**EXERCISE GOAL**: Retype the line in which "Researcher: In what" appears, then every line after it until the records end. Leave out the pictures.
─── EXCERPTED RECORDS
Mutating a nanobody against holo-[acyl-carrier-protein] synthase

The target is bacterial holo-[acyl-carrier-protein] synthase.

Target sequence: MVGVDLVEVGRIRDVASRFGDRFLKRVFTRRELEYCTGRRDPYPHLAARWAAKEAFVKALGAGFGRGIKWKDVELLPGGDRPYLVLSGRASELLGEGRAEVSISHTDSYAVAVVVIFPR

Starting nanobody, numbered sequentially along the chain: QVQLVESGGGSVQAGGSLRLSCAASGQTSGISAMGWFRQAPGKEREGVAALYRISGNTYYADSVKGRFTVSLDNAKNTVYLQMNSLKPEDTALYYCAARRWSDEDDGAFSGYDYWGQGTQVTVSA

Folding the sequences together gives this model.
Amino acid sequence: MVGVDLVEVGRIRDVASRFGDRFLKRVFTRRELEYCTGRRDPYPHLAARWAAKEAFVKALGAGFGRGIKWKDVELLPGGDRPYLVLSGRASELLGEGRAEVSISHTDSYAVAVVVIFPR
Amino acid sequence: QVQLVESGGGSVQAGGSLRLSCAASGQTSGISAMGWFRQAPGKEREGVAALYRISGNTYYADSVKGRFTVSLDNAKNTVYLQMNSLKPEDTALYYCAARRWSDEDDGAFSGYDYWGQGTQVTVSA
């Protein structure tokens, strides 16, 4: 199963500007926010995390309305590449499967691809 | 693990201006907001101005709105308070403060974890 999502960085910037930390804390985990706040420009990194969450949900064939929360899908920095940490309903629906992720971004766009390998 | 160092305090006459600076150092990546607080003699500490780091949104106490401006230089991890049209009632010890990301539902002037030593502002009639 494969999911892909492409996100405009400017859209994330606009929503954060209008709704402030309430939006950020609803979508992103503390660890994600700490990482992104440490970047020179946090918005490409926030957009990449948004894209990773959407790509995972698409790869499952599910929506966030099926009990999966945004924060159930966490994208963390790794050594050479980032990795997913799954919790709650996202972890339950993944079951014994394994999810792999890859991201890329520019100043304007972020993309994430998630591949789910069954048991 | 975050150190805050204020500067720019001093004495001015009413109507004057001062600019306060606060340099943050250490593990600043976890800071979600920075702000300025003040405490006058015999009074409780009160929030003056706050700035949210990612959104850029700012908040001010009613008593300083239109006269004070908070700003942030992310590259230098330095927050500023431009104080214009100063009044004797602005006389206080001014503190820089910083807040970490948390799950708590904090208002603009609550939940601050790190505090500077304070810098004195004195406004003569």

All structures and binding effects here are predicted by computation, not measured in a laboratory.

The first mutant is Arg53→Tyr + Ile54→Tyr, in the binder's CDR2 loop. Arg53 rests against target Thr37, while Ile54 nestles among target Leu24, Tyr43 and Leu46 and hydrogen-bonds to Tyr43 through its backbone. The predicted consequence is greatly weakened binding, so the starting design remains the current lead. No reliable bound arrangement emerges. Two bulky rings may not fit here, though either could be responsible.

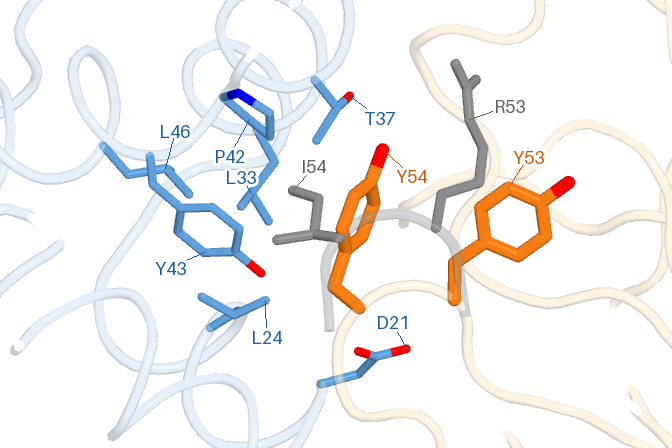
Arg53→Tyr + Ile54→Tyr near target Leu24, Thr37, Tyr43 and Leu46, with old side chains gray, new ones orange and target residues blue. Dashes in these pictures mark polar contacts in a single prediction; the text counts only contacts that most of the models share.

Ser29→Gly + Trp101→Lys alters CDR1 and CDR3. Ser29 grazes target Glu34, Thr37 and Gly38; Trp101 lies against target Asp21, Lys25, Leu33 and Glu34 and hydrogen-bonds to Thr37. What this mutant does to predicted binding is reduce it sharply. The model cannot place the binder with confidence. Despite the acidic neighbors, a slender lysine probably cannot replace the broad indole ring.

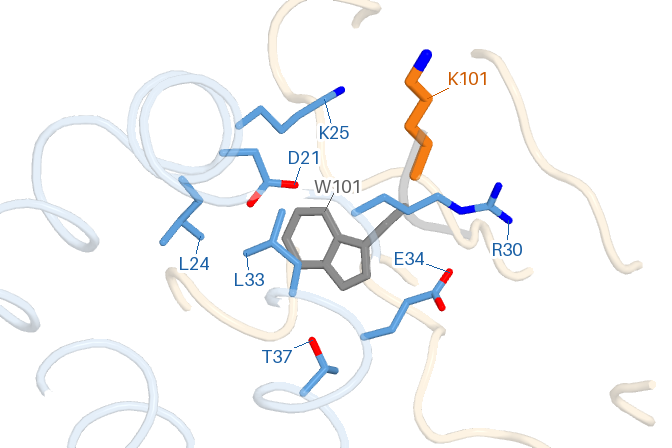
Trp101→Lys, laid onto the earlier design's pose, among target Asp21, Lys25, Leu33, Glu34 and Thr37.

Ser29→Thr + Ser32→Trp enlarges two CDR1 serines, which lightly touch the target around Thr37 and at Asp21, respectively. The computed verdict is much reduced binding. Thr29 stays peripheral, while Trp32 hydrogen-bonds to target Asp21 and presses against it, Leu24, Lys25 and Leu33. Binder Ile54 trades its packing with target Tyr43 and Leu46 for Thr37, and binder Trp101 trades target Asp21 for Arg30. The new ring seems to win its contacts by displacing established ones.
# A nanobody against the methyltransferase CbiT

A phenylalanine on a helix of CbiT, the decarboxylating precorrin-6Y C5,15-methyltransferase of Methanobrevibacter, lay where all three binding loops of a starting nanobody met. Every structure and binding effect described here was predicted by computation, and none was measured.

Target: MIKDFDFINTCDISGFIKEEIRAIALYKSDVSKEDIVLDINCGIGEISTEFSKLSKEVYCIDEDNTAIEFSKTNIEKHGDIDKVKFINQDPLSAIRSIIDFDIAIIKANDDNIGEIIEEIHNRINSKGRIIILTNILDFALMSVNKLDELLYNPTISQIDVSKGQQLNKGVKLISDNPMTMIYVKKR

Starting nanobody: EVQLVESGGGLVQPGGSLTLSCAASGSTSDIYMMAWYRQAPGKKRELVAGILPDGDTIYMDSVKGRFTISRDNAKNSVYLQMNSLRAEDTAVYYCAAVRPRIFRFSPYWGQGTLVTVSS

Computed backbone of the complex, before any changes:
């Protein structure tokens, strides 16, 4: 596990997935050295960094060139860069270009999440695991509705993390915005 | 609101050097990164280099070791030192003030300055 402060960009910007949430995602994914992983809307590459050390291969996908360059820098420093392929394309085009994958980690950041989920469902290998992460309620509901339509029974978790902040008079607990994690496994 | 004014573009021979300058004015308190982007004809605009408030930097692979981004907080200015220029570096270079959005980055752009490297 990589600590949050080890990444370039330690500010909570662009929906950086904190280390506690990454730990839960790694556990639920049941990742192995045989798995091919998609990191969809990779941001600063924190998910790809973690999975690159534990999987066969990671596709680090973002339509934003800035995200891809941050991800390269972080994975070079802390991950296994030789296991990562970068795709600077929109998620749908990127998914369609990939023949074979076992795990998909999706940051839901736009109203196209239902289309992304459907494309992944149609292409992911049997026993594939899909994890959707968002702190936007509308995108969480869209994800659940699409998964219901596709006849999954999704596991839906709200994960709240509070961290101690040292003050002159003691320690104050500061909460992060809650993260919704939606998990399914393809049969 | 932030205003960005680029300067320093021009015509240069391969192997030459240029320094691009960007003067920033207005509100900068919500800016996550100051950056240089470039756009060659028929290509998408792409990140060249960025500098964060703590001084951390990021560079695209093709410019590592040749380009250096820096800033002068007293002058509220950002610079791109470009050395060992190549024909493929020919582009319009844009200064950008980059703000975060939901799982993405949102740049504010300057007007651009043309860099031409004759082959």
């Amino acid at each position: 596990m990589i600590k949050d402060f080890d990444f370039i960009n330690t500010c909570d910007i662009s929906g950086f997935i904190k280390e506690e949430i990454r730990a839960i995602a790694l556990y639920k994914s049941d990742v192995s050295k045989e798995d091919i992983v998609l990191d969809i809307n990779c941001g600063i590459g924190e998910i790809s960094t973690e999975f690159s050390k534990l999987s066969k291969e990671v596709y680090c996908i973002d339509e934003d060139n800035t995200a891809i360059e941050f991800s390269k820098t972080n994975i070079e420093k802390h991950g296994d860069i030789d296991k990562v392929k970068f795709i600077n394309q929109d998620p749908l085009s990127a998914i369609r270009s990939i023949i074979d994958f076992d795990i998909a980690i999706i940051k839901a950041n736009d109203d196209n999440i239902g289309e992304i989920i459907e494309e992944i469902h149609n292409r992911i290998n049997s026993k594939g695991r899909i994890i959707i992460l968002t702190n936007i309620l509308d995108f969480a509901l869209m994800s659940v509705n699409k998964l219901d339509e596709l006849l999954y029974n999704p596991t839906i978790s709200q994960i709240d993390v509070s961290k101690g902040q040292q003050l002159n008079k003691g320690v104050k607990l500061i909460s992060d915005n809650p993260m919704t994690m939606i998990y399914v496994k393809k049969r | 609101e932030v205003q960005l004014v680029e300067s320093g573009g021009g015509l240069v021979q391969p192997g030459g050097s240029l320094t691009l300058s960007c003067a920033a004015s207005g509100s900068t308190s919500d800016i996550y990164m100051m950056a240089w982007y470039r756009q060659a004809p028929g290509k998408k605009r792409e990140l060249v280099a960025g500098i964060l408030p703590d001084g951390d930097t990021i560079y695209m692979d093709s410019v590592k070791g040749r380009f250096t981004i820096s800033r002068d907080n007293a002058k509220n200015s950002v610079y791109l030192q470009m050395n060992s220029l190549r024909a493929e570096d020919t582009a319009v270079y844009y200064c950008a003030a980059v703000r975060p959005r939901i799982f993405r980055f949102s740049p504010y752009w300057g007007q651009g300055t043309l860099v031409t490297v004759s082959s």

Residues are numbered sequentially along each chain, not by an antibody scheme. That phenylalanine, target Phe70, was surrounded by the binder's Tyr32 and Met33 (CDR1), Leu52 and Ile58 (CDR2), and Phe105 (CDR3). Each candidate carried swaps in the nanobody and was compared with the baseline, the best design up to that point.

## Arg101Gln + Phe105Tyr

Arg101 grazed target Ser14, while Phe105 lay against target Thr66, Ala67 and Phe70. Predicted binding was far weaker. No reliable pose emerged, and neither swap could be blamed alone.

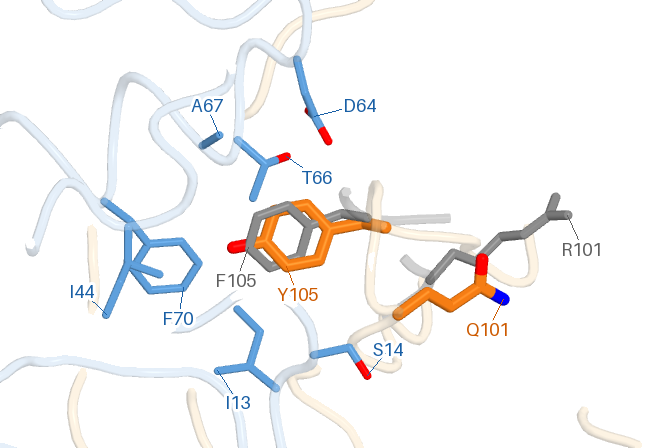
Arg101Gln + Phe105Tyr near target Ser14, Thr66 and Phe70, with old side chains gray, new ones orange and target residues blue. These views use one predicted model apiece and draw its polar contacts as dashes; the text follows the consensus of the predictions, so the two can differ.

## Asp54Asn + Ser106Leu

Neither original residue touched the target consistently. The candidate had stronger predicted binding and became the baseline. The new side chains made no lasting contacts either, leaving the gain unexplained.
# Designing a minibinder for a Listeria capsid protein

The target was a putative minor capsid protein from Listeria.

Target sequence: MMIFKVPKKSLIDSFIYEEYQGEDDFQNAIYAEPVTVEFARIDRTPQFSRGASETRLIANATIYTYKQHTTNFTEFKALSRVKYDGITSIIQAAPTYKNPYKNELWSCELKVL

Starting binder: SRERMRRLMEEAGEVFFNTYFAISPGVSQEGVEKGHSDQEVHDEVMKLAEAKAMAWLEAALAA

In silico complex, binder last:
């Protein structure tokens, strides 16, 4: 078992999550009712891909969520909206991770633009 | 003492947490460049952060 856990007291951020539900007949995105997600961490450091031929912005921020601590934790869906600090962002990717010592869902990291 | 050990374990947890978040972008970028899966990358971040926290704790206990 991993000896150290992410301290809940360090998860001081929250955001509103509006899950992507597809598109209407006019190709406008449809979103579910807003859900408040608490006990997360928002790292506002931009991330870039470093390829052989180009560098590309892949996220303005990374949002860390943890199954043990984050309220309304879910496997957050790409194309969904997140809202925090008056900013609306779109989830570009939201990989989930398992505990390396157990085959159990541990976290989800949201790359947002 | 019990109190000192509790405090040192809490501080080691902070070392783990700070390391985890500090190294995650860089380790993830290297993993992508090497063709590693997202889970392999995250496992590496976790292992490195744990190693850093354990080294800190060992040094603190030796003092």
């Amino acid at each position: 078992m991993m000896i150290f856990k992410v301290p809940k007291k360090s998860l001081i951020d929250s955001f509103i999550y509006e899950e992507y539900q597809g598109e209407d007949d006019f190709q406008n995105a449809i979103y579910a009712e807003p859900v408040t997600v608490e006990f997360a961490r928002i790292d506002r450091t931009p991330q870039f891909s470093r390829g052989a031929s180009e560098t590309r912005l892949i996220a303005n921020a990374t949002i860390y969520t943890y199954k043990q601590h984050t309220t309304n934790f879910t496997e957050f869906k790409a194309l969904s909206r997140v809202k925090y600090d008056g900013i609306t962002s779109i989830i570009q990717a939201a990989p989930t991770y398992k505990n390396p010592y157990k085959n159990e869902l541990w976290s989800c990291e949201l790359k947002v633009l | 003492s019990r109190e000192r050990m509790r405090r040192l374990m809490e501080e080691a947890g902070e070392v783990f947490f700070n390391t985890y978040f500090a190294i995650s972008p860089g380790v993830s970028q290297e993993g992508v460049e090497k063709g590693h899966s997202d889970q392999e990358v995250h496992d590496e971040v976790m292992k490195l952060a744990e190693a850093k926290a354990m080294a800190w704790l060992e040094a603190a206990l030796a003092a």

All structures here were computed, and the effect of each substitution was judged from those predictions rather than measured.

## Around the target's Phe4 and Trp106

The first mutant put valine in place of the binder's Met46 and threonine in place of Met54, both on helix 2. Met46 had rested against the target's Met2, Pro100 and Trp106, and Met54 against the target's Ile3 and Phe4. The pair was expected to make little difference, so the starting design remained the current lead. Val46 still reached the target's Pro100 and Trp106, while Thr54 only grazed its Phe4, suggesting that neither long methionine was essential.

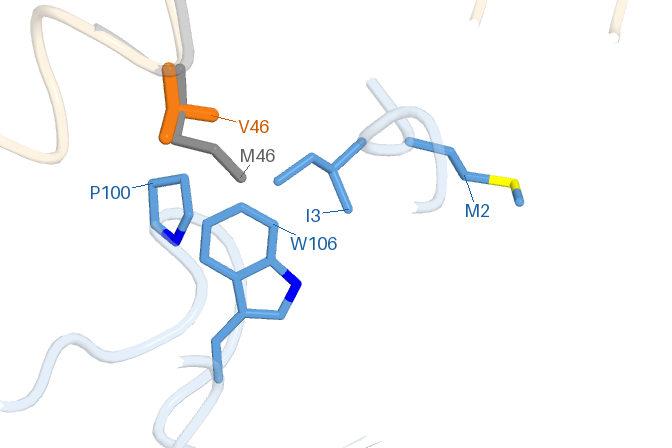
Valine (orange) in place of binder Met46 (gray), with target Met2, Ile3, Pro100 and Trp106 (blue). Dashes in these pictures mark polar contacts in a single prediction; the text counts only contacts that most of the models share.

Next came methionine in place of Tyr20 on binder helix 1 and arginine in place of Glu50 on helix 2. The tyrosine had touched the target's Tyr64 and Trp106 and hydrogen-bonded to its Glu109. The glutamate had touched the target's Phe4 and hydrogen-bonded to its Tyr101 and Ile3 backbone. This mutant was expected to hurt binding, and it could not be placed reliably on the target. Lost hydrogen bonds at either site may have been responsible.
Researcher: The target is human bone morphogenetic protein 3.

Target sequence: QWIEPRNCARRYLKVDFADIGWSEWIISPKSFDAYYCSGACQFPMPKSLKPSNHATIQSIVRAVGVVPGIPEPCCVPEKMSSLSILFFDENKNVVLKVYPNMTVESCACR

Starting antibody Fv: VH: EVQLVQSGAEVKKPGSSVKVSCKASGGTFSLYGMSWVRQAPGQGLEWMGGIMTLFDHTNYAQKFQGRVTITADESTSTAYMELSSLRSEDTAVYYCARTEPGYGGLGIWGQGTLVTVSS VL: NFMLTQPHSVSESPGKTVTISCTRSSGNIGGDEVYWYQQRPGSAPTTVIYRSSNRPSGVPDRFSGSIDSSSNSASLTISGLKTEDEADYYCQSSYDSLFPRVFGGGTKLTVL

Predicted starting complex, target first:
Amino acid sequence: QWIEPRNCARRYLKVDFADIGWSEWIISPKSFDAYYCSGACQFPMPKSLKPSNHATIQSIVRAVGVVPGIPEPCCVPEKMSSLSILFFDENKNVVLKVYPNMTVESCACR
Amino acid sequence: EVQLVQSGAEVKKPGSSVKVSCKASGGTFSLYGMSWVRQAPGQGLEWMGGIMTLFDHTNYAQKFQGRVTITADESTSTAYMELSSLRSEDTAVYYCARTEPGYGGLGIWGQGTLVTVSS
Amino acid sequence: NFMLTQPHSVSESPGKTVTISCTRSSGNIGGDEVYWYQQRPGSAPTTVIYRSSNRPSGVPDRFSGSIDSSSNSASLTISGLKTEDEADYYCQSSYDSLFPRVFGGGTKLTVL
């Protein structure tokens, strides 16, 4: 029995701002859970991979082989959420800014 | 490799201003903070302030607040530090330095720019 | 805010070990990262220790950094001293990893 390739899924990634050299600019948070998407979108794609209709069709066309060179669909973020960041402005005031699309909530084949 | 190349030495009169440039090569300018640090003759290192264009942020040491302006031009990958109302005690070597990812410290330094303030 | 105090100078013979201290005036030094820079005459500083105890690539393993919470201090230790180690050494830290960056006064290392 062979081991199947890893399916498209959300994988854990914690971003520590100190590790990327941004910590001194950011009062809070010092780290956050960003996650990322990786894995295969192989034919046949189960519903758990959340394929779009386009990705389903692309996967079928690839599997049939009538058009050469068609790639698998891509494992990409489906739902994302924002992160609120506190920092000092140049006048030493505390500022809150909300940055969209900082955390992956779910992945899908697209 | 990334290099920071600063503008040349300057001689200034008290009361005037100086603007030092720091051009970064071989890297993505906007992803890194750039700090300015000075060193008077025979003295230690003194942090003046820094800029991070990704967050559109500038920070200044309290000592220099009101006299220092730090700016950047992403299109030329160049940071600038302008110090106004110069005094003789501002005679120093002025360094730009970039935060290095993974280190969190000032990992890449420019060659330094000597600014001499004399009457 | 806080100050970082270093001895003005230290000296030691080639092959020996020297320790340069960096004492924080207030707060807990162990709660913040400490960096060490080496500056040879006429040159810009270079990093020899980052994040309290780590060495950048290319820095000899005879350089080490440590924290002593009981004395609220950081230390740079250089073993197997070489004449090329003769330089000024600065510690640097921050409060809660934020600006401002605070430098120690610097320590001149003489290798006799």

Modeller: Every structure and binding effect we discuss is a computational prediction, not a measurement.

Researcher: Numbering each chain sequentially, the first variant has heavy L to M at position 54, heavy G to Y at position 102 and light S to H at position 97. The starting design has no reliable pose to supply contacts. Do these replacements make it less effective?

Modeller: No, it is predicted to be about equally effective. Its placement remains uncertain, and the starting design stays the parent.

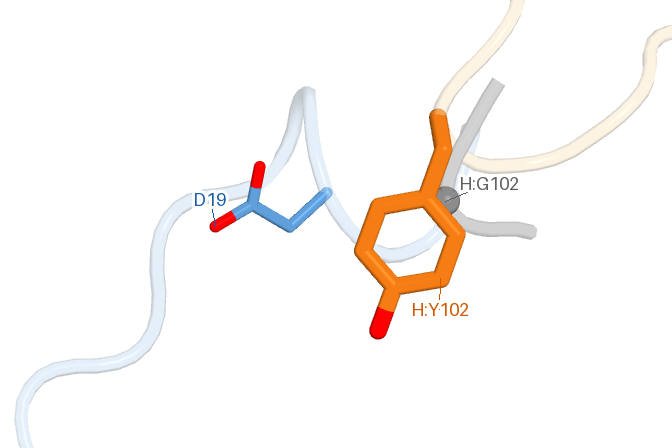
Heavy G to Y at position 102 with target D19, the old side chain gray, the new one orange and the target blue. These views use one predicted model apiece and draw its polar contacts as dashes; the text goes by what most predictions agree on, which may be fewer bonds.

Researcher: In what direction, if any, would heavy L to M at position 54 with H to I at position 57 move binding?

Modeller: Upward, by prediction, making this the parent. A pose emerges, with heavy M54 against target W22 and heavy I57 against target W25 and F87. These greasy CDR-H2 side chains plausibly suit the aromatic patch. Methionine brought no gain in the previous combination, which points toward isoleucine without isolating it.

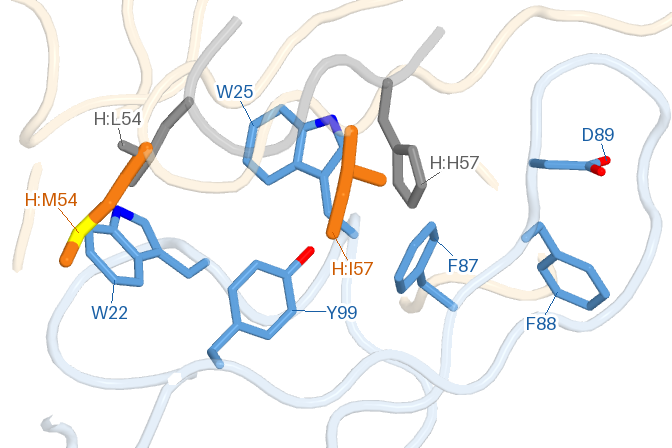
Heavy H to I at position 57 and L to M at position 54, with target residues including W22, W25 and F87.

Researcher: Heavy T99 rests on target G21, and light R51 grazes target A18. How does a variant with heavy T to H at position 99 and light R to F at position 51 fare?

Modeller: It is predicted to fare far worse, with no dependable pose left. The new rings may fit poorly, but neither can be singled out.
──────
**YOUR RESPONSE**:
Researcher: In what direction, if any, would heavy L to M at position 54 with H to I at position 57 move binding?

Modeller: Upward, by prediction, making this the parent. A pose emerges, with heavy M54 against target W22 and heavy I57 against target W25 and F87. These greasy CDR-H2 side chains plausibly suit the aromatic patch. Methionine brought no gain in the previous combination, which points toward isoleucine without isolating it.

Heavy H to I at position 57 and L to M at position 54, with target residues including W22, W25 and F87.

Researcher: Heavy T99 rests on target G21, and light R51 grazes target A18. How does a variant with heavy T to H at position 99 and light R to F at position 51 fare?

Modeller: It is predicted to fare far worse, with no dependable pose left. The new rings may fit poorly, but neither can be singled out.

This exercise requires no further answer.